University of Southern California.

 

The University of Southern California has agreed to pay $240 million to settle sexual abuse claims by potentially tens of thousands of women involving its former campus gynecologist.

The settlement, announced on Friday, comes in a consolidated class action in federal court against USC and Dr. George Tyndall, the campus gynecologist for more than two decades. The plaintiffs, most of whom sued anonymously, claim Tyndall made inappropriate remarks and performed unnecessary procedures on female students. The suits allege that USC knew about the complaints but did nothing about them.

The agreement, which has to be approved by a federal judge, sets up a claims process administered by a special master.

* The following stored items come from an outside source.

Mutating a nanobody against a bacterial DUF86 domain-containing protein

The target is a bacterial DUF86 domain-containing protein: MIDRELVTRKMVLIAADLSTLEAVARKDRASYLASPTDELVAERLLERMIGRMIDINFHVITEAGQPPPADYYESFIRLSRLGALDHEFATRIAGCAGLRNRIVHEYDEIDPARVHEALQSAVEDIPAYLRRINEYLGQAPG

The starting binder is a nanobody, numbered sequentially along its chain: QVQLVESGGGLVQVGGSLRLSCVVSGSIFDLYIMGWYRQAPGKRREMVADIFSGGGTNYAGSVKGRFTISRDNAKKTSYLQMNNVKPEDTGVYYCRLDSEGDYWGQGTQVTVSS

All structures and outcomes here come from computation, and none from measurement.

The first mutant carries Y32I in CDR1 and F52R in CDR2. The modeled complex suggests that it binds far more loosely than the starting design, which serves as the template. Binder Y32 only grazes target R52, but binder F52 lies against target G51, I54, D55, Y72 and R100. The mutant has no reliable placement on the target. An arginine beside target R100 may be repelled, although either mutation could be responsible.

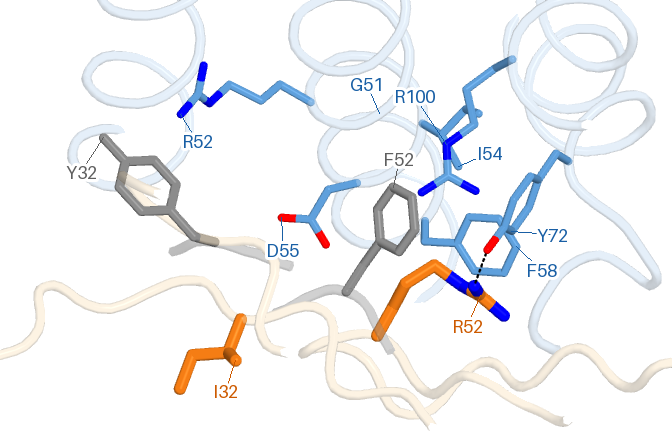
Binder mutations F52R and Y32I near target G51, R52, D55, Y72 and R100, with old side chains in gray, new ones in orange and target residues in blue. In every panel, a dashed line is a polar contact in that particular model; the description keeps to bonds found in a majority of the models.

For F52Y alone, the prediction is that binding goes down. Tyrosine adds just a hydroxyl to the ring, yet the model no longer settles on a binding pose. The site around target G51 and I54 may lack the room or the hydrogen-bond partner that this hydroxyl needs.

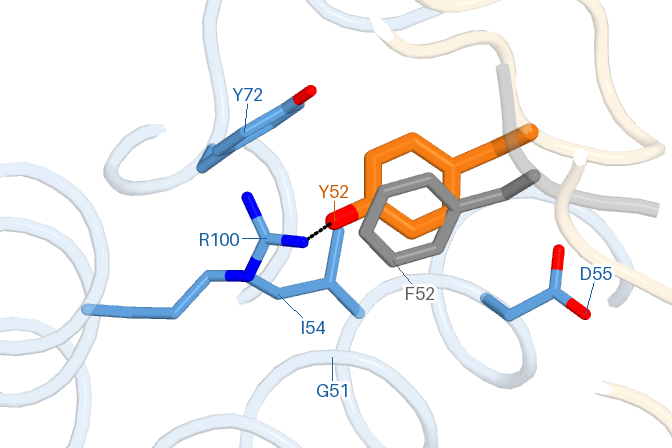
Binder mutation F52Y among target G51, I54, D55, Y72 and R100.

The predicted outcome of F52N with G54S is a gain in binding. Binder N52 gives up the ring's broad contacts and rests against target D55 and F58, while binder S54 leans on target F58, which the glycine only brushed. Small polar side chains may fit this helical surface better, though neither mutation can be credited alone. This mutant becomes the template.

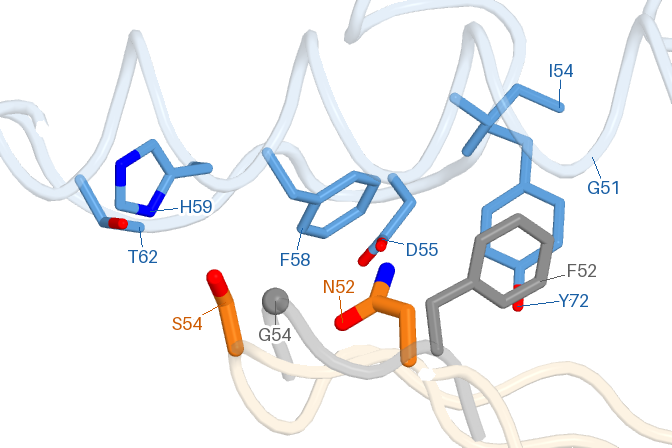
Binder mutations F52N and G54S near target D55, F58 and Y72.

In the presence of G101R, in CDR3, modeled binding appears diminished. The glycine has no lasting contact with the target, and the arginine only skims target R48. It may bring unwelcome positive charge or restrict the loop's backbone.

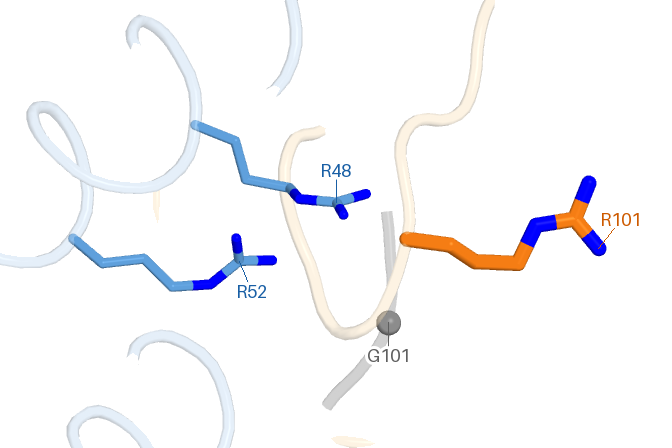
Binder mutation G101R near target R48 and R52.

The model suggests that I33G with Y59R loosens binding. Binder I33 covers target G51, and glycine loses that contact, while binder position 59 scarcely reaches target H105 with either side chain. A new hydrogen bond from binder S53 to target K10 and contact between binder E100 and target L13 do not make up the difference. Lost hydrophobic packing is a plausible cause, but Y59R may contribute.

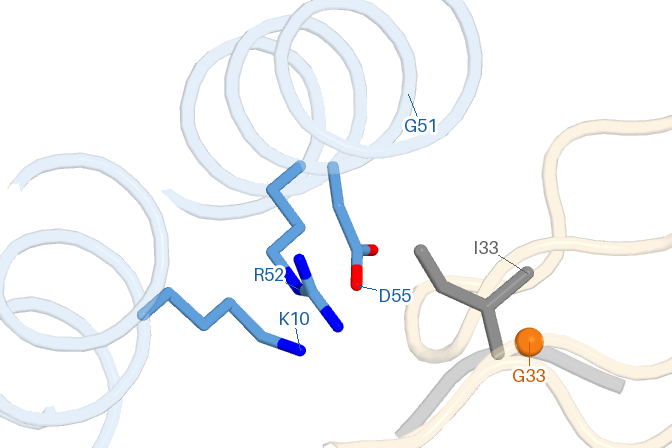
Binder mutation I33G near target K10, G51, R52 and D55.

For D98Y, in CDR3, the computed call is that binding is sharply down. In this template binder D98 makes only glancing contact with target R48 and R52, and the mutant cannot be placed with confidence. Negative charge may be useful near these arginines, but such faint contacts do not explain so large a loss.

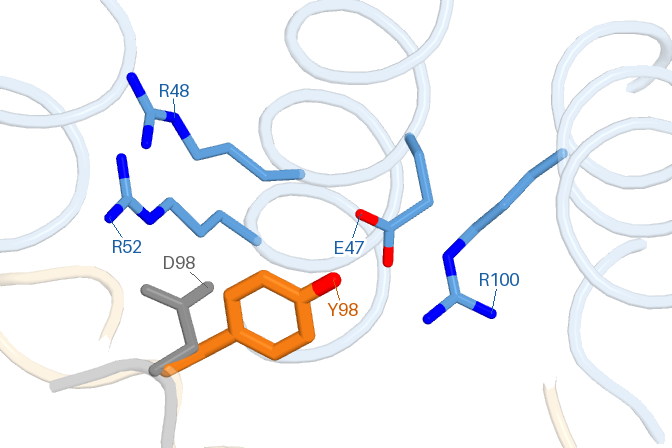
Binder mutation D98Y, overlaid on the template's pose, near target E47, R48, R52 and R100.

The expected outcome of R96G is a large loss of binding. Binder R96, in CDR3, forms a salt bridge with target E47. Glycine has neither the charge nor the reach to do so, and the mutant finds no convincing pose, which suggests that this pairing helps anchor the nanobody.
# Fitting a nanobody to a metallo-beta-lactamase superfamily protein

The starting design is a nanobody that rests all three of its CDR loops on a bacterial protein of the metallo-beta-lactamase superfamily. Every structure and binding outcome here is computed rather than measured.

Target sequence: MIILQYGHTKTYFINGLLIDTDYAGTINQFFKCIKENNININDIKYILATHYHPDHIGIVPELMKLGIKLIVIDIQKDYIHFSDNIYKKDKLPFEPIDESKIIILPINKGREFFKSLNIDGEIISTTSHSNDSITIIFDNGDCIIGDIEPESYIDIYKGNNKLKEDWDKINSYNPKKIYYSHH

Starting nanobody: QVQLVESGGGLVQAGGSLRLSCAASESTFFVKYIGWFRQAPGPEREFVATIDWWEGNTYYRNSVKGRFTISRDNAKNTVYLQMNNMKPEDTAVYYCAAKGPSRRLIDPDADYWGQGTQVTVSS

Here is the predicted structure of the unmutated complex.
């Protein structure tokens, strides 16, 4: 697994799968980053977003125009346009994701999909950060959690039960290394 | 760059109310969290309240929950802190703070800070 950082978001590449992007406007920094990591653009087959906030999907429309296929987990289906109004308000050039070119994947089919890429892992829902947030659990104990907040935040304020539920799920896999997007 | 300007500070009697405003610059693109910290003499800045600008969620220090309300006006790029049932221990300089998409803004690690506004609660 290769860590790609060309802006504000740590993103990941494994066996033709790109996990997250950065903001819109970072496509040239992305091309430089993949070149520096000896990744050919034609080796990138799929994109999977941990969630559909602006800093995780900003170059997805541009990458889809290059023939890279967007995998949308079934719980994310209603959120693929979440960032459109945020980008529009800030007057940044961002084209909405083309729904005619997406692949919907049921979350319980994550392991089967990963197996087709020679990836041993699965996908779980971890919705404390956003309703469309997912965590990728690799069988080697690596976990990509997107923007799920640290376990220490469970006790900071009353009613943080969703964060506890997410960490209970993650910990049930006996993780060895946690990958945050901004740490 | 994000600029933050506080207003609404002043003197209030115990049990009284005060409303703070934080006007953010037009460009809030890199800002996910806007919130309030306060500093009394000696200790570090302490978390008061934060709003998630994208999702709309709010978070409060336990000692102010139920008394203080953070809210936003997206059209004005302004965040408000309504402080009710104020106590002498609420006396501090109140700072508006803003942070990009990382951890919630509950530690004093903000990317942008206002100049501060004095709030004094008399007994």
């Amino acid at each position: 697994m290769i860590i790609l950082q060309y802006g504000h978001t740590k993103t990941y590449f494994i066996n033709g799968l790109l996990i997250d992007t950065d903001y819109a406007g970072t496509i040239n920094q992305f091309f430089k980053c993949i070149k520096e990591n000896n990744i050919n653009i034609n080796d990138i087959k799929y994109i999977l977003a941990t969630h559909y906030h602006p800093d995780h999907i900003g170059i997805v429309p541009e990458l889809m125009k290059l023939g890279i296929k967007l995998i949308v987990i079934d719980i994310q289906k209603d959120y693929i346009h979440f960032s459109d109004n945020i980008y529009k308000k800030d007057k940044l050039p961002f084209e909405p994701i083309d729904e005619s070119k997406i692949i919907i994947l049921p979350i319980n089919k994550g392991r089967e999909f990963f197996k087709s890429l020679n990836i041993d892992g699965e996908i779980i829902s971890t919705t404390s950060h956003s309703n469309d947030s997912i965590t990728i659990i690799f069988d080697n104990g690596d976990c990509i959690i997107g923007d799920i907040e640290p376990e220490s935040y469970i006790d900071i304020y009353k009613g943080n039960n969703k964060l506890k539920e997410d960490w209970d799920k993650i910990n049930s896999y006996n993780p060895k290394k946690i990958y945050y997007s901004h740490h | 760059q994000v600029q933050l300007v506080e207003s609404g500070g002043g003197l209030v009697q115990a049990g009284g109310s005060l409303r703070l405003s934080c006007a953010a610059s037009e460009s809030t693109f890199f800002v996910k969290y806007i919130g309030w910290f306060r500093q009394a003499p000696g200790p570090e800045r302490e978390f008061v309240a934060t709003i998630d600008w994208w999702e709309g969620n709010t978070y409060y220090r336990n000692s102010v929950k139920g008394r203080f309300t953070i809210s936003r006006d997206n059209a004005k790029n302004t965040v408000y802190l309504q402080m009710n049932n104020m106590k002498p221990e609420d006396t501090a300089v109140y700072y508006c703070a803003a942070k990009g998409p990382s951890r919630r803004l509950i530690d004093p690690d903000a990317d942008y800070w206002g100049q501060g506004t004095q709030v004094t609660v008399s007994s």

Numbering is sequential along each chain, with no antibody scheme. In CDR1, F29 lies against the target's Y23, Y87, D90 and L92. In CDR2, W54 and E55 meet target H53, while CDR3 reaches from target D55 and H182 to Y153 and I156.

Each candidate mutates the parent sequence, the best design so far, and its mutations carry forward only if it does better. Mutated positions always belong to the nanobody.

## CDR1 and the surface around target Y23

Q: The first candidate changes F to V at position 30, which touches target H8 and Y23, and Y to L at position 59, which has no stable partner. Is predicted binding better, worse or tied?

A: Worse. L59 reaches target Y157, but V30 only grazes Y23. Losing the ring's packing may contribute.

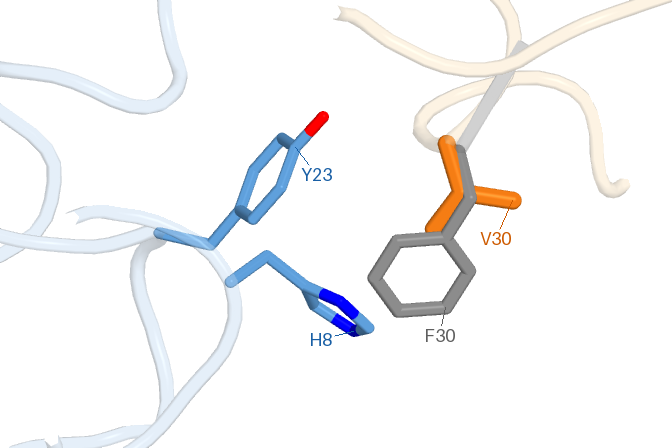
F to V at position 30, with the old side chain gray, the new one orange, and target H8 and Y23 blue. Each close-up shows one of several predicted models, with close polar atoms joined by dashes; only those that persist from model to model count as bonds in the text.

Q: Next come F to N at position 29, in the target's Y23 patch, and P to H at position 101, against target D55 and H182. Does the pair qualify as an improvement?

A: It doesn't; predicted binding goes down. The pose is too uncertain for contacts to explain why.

“This proposed settlement not only brings meaningful relief to this class of USC graduates and students, but stands as a testament both to the strength of these women, coming forward to tell their truth, and to the ability of class actions to create real positive impact for those who have suffered,” lead plaintiffs attorney Steve Berman said in a statement. “We are pleased that this proposed settlement will bring meaningful recovery to this class of women, without intensive litigation and discovery directed at the victims, and provides a relatively simple process to have their cases evaluated by a special master.”

In a statement, USC, represented by Quinn, Emanuel, Urquhart & Sullivan’s Shon Morgan, valued the settlement at $215 million when excluding attorney fees. The school said tuition or donor funds would not pay for the fund, which, apart from “certain administrative costs,” would go entirely to class members. Any “residual balance” of the fund would be “contributed to charitable organizations that benefit women’s health and well-being.”

“Our board of trustees supports this settlement, which was reached in collaboration with plaintiffs’ counsel, and which will provide relief to those who have been impacted by this difficult experience,” wrote USC interim president Wanda Austin. “By doing so, we hope that we can help our community move collectively toward reconciliation. I regret that any student ever felt uncomfortable, unsafe, or mistreated in any way as a result of the actions of a university employee.”

USC’s former president, C.L. Max Nikias, resigned earlier this year amid the Tyndall scandal.

Newly elected USC board chairman Rick Caruso also issued a statement, noting that the trustees have begun a “cultural shift” that includes forming a new Office of Professionalism and Ethics and completing an independent investigation into its student health center.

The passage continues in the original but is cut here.